The statements from South Africa's top political leadership closely followed Harare's action on the weekend barring entry into the country by a
delegation of so-called Elders led by former United Nations Secretary-General
Kofi Annan and including former U.S. President Jimmy Carter and human rights advocate
Graça Machel, wife of Nelson Mandela.
The members of the organization of international eminent persons said they wanted a first-hand look at the crisis. But Zimbabwe state media called the mission partisan.
Spokesman Nelson Chamisa of the MDC formation led by prime minister-designate Morgan Tsvangirai told VOA his party would be represented at Tuesday's talks, but insisted that for matters to progress the outstanding issue of cabinet appointments must be resolved.
Deputy Spokesman Renson Gasela of Mutambara MDC formation said the talks were crucial to pave the way for formation of a national unity government as soon as possible.
Correspondent Benedict Nhlapho of VOA's Studio 7 for Zimbabwe reported on the sequence of events in Johannesburg following the denial of entry to the Elders, who subsequently met with Motlanthe and MDC formation leader Arthur Mutambara.
Mutambara told reporter Jonga Kandemiiri of VOA's Studio 7 for Zimbabwe that there is little the Elders can do in the crisis without a national unity government in place.
But Annan told VOA earlier that with the current government of President Robert Mugabe unable to handle the burgeoning humanitarian emergency with food shortages and cholera taking a deadly toll, the Elders can help mobilize donors and relief organizations.
University of Zimbabwe Professor John Makumbe said addressing the humanitarian crisis does not need to await the formation of a national unity government.
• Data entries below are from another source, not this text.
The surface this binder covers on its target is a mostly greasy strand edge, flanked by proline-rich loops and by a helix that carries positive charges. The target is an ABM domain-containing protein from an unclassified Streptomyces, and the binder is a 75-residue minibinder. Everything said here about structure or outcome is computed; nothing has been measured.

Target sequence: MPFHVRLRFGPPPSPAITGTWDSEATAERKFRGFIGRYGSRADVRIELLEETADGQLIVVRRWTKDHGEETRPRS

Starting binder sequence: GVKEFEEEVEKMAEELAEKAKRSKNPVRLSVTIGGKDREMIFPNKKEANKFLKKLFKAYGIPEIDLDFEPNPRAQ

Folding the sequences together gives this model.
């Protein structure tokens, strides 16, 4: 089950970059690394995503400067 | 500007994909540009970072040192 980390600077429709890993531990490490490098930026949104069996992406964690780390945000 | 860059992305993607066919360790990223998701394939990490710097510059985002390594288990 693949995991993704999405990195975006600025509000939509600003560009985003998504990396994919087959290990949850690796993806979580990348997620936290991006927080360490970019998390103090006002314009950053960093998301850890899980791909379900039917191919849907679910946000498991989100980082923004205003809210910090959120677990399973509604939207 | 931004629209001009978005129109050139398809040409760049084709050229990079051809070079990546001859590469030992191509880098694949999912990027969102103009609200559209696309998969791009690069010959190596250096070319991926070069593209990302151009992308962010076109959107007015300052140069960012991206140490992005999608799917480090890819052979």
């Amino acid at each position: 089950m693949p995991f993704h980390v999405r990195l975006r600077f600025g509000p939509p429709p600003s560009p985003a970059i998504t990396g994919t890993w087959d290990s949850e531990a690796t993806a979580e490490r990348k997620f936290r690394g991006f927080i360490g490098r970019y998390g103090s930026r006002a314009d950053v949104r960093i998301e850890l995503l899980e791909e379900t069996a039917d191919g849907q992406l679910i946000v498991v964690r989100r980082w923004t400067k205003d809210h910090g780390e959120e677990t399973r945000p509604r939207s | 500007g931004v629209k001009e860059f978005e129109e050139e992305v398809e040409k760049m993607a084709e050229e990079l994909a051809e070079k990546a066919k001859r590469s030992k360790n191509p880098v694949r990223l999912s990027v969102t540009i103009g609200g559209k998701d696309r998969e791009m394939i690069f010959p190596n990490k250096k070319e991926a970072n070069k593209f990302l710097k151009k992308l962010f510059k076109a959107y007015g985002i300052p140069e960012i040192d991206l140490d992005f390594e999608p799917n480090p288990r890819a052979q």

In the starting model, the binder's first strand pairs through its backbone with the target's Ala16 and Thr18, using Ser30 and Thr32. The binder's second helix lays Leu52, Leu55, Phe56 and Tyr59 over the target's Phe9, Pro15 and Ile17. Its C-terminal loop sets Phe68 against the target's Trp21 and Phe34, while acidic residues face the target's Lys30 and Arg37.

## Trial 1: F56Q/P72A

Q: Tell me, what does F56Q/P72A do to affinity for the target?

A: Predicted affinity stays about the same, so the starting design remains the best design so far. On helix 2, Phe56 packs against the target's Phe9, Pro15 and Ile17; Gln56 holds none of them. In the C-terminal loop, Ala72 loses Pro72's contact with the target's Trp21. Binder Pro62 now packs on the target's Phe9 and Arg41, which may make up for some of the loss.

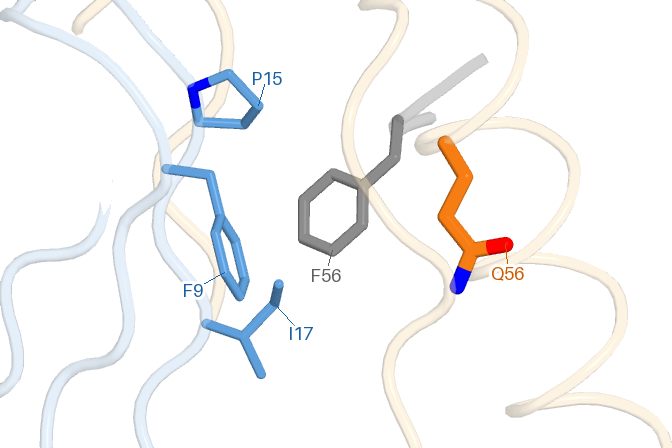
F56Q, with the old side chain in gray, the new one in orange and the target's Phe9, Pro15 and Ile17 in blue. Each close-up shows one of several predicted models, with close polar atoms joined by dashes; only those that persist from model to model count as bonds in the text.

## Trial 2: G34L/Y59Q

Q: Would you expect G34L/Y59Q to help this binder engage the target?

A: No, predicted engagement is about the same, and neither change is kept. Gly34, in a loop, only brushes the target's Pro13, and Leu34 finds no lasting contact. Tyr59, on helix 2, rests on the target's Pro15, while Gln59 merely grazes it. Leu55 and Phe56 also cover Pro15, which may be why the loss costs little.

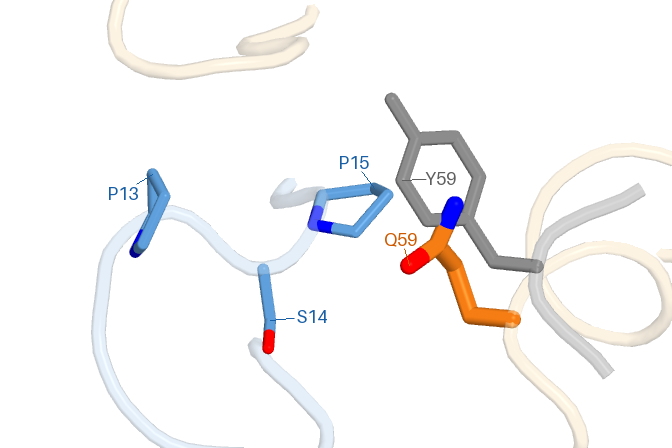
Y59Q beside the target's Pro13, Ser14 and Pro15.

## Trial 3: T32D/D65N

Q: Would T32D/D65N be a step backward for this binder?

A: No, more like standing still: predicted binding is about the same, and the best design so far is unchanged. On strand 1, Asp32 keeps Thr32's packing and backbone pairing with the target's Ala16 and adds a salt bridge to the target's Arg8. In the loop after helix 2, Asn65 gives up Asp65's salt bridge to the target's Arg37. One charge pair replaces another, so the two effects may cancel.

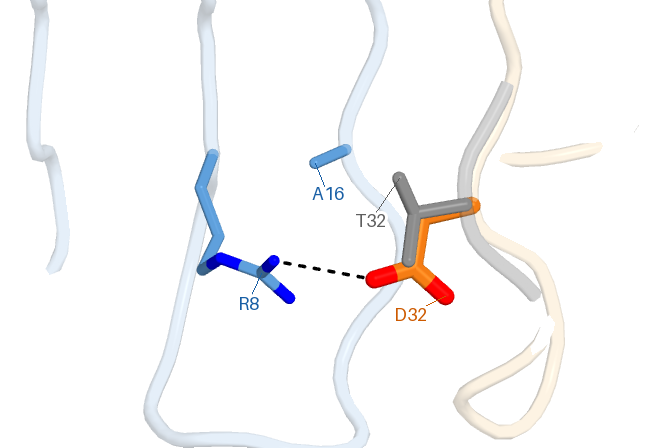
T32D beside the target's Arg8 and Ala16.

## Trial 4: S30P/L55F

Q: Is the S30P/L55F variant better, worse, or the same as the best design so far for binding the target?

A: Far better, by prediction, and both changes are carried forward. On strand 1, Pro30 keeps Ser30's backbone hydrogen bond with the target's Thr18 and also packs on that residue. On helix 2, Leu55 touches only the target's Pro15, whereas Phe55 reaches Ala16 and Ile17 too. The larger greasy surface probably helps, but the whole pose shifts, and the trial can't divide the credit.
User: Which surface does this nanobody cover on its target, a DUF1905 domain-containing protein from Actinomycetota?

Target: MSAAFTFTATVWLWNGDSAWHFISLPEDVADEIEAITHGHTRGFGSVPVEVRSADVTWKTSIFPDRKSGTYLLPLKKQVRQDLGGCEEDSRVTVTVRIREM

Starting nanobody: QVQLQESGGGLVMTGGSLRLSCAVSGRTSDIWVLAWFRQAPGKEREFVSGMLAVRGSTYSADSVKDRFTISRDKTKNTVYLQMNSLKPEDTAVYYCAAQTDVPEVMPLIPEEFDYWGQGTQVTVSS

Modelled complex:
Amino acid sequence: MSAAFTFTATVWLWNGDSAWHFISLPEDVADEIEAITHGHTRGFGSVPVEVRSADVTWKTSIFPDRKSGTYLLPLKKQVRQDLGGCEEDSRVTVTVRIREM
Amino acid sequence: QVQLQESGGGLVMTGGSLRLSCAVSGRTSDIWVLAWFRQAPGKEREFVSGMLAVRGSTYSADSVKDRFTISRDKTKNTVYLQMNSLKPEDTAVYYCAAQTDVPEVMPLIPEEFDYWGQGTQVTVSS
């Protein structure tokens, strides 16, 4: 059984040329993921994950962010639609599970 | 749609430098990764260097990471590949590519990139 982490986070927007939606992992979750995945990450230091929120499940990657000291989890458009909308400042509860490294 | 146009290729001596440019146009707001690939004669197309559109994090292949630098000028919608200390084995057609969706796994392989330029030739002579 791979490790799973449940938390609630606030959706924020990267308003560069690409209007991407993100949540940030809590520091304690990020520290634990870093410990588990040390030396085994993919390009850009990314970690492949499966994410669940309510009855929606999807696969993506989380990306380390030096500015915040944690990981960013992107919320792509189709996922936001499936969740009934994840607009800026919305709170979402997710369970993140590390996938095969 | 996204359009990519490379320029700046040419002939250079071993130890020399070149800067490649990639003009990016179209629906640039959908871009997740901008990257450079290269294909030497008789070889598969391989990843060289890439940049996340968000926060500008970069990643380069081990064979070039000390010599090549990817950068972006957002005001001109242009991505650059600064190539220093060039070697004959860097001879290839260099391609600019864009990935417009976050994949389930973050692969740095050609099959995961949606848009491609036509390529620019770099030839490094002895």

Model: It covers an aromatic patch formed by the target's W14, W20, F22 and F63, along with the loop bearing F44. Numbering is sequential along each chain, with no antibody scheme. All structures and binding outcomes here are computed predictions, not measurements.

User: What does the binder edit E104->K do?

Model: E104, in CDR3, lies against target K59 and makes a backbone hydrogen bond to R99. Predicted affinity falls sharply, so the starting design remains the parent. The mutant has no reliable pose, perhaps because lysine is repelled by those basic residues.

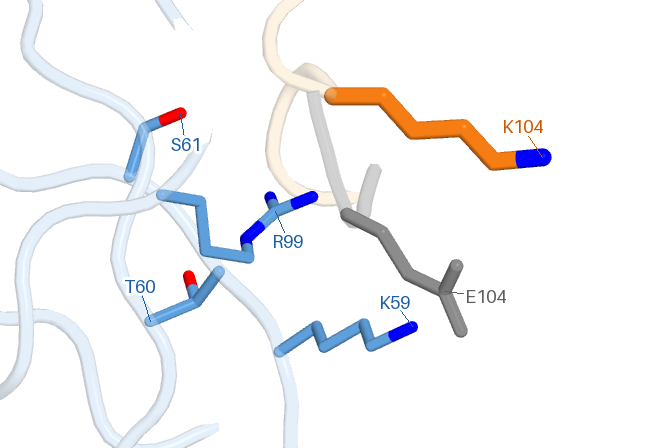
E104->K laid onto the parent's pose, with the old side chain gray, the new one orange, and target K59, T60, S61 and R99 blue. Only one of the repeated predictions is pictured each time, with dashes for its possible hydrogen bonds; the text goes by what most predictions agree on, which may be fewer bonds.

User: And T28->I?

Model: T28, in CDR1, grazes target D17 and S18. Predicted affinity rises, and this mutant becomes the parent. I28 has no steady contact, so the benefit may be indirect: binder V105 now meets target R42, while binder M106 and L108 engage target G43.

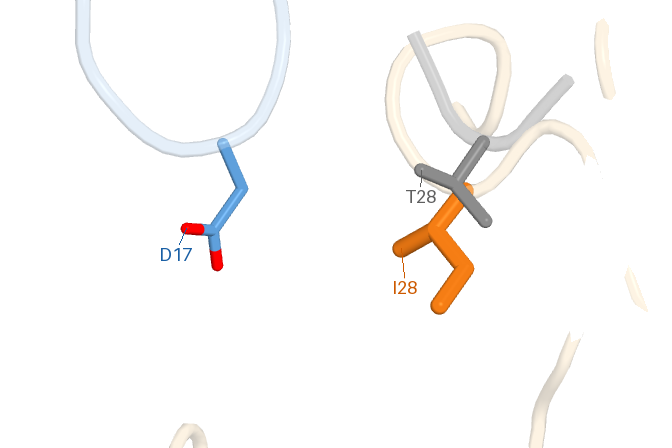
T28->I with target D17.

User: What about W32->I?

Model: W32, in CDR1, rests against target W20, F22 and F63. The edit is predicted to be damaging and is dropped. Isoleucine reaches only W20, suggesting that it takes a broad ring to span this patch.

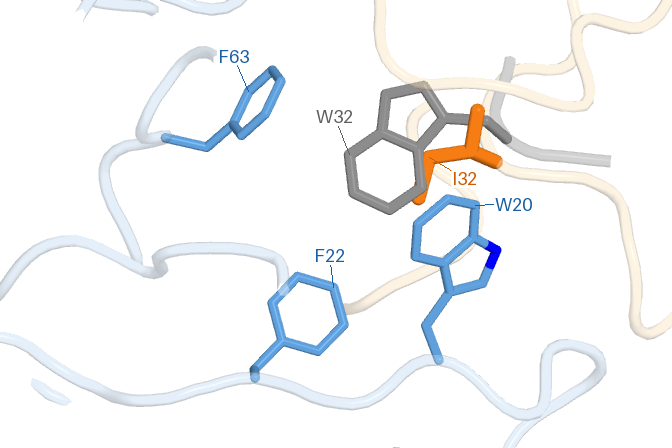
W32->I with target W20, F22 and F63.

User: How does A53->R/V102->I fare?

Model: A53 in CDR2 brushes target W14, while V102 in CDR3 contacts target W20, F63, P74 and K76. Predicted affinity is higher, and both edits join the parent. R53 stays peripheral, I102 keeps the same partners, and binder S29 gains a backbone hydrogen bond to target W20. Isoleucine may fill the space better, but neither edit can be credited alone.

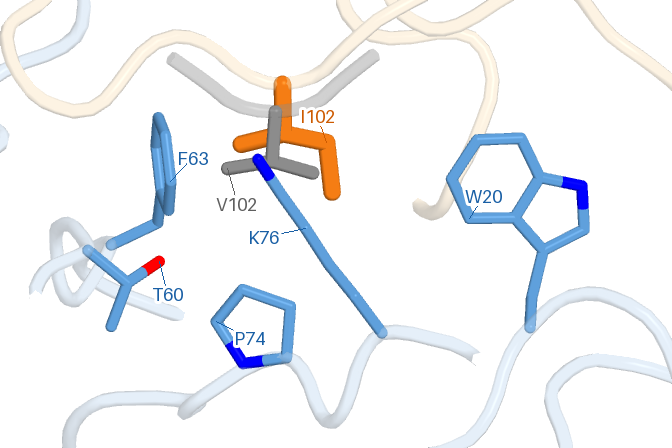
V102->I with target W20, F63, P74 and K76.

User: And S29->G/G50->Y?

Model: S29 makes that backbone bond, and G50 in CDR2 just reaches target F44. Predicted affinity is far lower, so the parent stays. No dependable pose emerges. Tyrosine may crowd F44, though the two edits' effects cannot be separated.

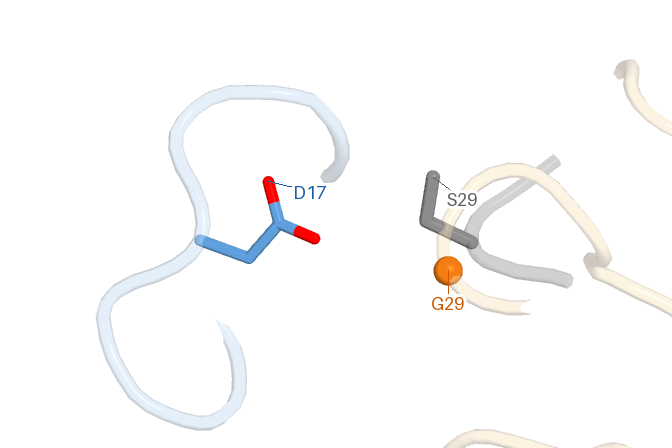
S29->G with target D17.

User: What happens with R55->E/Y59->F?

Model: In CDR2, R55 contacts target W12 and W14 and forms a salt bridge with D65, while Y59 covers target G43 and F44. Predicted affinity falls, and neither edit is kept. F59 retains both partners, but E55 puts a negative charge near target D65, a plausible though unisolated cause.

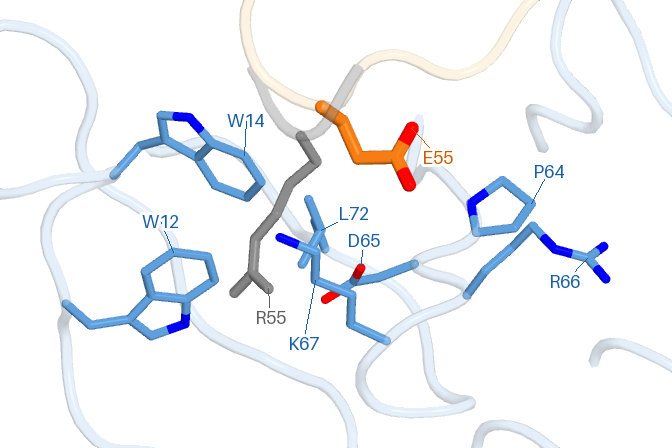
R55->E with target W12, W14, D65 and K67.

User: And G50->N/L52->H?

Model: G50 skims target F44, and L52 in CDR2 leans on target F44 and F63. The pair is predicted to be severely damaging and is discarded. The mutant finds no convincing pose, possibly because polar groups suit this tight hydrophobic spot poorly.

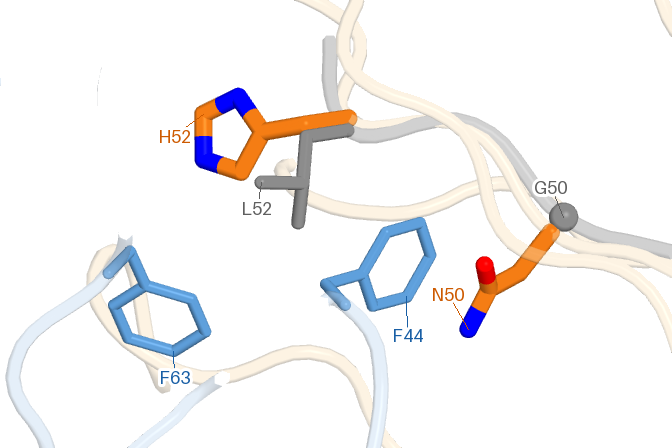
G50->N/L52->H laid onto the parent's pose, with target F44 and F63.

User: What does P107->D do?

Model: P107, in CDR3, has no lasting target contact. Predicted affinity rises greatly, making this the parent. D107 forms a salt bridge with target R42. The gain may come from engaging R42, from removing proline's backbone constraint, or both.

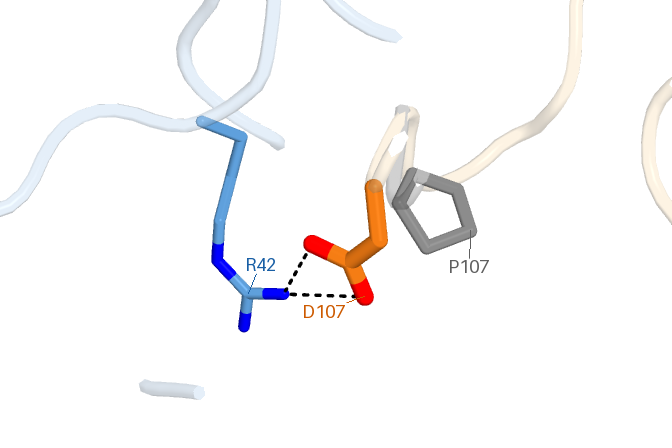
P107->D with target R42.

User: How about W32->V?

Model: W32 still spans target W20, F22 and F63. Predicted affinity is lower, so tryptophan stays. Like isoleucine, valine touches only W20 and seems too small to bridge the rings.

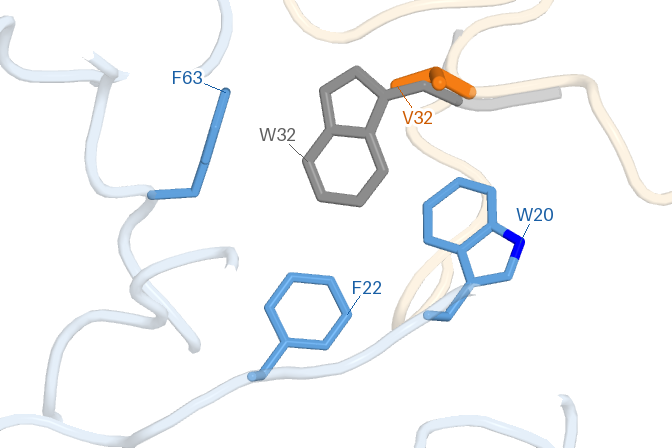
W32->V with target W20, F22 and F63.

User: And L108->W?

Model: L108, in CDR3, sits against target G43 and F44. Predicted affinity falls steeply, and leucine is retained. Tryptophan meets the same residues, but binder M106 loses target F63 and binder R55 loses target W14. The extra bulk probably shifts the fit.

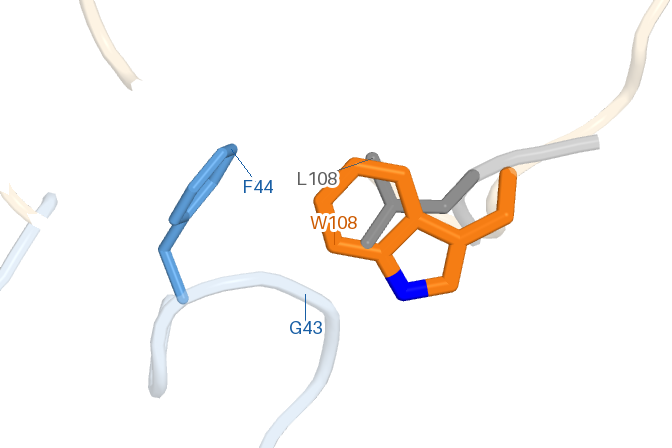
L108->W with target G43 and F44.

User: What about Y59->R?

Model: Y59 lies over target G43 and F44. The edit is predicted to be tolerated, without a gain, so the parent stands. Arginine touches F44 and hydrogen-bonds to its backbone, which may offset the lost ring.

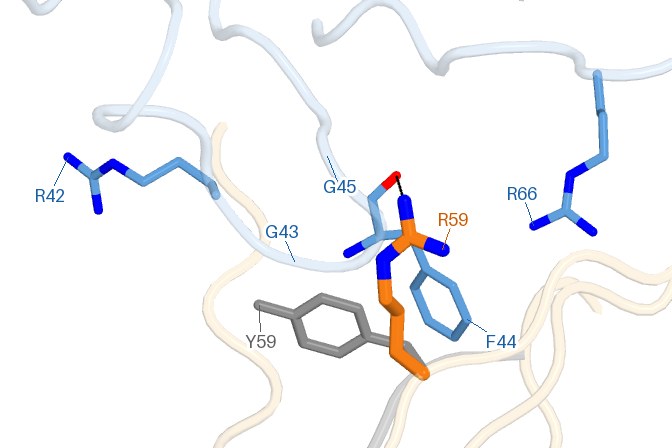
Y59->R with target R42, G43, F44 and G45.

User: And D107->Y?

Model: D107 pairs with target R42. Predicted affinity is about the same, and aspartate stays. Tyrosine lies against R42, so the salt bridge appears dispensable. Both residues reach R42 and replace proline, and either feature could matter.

Representatives of some Zimbabwean non-governmental organizations flew to South Africa on short notice to meet with the Elders after they were excluded from Zimbabwe.
Crisis in Zimbabwe Coalition Chairman MacDonald Lewanika told reporter Patience Rusere of VOA's Studio 7 for Zimbabwe that the Elders could help mobilize aid, but whether Harare would cooperate was another question given how it has treated the delegation.